The Celo Community Constitution states as its overriding purpose “to provide an opportunity for its members to enjoy a life that includes personal expression, neighborly friendship and cooperation, and appreciative care of the natural environment.”[3]

In 1959, the community restated its goals. Among these were “to pay allegiance to our common humanity overshadowing religious, racial, economic or political differences.” Members are expected to work “at a calling that will provide simple but adequate living…to raise some of their own food and in doing so to conserve rather than deplete the land.” The community also stated as a central goal “to rear our children in a wholesome environment where they can become acquainted with nature and be stimulated by intellectual freedom.”[4]

Historically and today, cooperation has been at the forefront of the community’s mission. Founder Arthur Morgan explained the cooperative element of Celo by employing a metaphor, which he named “human uranium.” Morgan explained that although a cubic yard of granite contains enough uranium to blow up a mountain, the particles have no affect when separated. Only when brought together, in what is called a “critical mass,” can they exercise power. Morgan saw people in the same way: when brought together with common goals and ideals they have great power.[5]

Examples of Celo’s cooperative element include a food co-op, a cooperative retail crafts store, and Cabin Fever University, a program for sharing knowledge and skills as well as for organizing social events.[6]

[edit] About the Community

The community is based on a land trust system, by which members may own personal homes, but the land itself (including the land under those homes) is owned by the community.[7] Land is never sold to members, but is assigned for periods of time on the condition that members live harmoniously with the land and their neighbors. Money is occasionally lent to community members for the purpose of improving land. In the words of the Celo Community Constitution, this system is meant to “encourage personal enterprise among members by making land and money available” for productive use.[8]
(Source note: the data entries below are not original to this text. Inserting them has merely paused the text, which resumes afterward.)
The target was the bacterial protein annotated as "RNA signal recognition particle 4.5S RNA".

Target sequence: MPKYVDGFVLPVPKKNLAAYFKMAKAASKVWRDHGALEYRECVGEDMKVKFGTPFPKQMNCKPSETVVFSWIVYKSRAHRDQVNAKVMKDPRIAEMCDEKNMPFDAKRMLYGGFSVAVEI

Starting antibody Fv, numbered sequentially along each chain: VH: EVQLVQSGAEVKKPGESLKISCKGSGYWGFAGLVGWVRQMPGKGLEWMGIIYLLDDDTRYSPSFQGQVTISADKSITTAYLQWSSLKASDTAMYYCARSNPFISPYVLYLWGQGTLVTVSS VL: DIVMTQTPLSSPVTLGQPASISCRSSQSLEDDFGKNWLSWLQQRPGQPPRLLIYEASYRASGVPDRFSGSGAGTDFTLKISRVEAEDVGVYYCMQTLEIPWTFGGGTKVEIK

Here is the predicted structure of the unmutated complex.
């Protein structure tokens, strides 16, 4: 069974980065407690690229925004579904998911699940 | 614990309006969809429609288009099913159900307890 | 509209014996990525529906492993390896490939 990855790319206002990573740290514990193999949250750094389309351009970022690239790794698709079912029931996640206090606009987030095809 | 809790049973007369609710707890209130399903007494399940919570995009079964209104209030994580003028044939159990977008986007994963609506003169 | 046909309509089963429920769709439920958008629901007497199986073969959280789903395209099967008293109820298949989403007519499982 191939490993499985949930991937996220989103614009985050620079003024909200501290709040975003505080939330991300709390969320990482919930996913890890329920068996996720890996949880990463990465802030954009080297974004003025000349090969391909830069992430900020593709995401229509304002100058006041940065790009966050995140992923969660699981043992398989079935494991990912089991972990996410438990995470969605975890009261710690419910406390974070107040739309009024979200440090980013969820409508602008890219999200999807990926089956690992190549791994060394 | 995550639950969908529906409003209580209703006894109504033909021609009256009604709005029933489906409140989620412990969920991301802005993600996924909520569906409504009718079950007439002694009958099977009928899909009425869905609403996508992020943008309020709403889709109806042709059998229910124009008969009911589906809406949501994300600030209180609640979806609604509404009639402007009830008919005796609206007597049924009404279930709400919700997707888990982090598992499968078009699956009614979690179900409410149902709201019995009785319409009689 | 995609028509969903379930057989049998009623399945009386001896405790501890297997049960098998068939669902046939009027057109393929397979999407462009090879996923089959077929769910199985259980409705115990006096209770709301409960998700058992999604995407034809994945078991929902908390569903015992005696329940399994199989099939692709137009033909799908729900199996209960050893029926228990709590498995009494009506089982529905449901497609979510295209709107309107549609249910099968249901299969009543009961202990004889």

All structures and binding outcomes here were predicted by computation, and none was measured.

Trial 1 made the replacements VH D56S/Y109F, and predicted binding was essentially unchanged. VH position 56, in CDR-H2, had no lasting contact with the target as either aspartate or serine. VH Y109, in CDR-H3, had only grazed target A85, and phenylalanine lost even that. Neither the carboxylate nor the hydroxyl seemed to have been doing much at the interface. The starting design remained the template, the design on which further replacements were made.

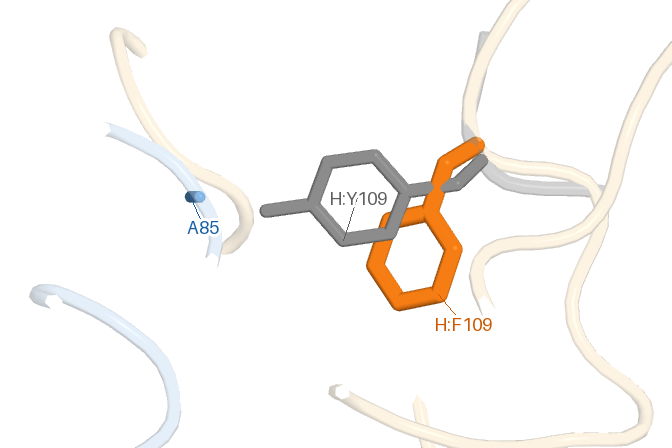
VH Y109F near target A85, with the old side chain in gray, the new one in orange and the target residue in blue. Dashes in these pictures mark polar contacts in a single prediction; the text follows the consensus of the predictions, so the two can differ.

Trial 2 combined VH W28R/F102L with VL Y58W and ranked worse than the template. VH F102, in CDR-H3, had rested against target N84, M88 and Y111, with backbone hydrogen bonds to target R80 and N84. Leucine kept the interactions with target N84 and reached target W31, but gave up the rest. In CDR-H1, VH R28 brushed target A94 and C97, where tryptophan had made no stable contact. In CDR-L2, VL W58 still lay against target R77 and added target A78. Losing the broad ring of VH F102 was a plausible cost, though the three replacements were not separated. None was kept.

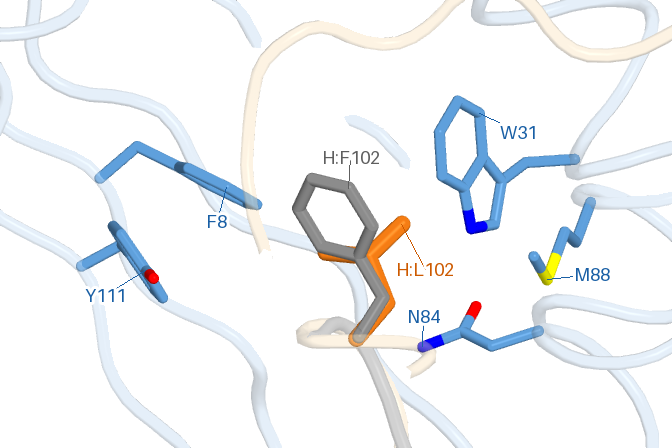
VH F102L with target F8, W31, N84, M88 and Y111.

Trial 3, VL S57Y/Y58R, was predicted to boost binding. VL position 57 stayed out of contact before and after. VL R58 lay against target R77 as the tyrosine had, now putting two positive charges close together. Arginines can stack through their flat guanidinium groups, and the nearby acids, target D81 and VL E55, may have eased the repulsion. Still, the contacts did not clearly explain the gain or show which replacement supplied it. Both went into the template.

The Community does not provide jobs for its residents. Members have worked on the community running summer camps, organizing cottage industries, and working for the settlement itself. Members also work off of the community. At times the work of the community has benefited the wider area. In 1962 Celo Community established the Arthur Morgan School, a junior high school for students from outside the community, mostly populated with students from pacifist and activist families. Physicians at Celo once ran a clinic open to people from outside the community and offering medical services for relatively low prices.[9]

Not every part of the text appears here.